For each integer $n$, this defines an elliptic curve $E_n$ over $\mathbb{Q}$. I am interested in all integer solutions $(n, x, y)$, i.e., all integer points on all curves $E_n$ as $n$ varies over $\mathbb{Z}$.
So far, I have found the following solutions by naive search (up to some bounds on $|n|, |x|$):
\begin{align} (n, x, y) &= (-1, 18, \pm 167), \\ &= (94, -562, \pm 17722), \\ &= (-110, 646, \pm 40812), \\ &= (-64, 144840, \pm 333523318), \\ &= (147498, -449511, \pm 2312387148693). \end{align}
These suggest that the problem is nontrivial and that there might be infinitely many solutions, or at least more than I have found.
Its Weierstrass equation was calculated on Magma:
\begin{equation} y^2 = x^3 + \left(-559872n^4 - 1664064n^3 - 1854576n^2 - 918540n - 170586\right) \cdot x + 161243136n^6 + 718875648n^5 + 1335341376n^4 + 1322837568n^3 + 737088984n^2 + 219032405n + 27118239. \end{equation}
My questions:
- How can I determine all integer solutions $(n, x, y)$ to this equation?
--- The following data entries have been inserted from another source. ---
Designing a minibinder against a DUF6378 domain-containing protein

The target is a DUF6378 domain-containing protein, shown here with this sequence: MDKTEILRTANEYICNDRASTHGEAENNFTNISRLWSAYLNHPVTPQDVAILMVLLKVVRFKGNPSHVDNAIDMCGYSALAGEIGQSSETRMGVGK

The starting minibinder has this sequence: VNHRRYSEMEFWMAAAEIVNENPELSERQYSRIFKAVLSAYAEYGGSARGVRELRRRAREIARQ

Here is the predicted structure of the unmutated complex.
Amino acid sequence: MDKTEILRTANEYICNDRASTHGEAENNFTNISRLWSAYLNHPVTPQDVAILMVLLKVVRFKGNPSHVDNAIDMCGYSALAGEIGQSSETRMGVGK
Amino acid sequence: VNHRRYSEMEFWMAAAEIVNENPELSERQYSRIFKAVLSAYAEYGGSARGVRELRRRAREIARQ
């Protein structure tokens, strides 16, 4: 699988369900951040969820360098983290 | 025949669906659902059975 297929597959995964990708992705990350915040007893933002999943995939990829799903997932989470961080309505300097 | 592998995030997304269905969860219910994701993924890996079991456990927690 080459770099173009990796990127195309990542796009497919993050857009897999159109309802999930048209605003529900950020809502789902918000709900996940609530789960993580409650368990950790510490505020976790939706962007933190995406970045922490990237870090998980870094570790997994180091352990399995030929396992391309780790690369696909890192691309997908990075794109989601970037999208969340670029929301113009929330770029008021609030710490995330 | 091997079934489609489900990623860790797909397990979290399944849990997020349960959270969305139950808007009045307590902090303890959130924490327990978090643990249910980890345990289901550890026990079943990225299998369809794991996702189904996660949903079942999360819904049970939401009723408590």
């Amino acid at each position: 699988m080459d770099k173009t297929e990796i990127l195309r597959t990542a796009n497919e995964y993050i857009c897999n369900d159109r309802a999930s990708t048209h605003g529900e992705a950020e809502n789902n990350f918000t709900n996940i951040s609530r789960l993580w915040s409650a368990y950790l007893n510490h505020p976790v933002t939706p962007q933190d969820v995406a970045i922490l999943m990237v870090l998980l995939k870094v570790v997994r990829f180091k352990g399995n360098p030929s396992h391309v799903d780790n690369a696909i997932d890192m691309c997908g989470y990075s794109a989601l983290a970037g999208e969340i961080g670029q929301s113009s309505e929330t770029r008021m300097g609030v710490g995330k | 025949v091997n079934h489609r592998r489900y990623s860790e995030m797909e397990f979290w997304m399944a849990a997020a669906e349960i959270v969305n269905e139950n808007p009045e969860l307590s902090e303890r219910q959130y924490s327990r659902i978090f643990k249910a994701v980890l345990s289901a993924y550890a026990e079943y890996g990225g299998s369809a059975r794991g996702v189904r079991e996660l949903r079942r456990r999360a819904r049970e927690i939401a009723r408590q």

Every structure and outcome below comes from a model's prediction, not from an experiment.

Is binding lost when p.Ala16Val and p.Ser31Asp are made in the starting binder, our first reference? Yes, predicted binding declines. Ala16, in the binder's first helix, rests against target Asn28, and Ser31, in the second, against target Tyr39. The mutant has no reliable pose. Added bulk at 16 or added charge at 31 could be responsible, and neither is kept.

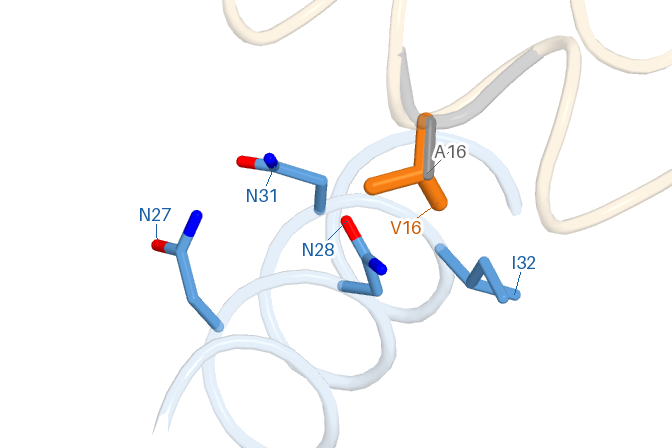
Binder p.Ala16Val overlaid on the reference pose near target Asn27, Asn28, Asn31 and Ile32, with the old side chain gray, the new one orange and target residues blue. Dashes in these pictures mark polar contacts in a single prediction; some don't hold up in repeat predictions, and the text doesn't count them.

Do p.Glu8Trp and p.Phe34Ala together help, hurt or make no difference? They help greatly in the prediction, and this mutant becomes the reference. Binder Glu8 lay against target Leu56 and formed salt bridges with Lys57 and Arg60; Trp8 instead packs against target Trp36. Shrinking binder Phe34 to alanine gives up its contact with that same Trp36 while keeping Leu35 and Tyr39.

- If that is not feasible, what is known about the structure of integer points on this family? Could there be infinitely many $n$ for which $E_n$ has nontrivial integer points?
Any references, computational methods, or theoretical approaches would be greatly appreciated.
Note: I have performed a computational search up to $|n| \leq 1.5 \times 10^5$ and $|x| \leq 5 \times 10^6$, and found only the solutions listed above aside from small trivial ones. However, the rapid growth of the last two solutions suggests that more exist outside this range.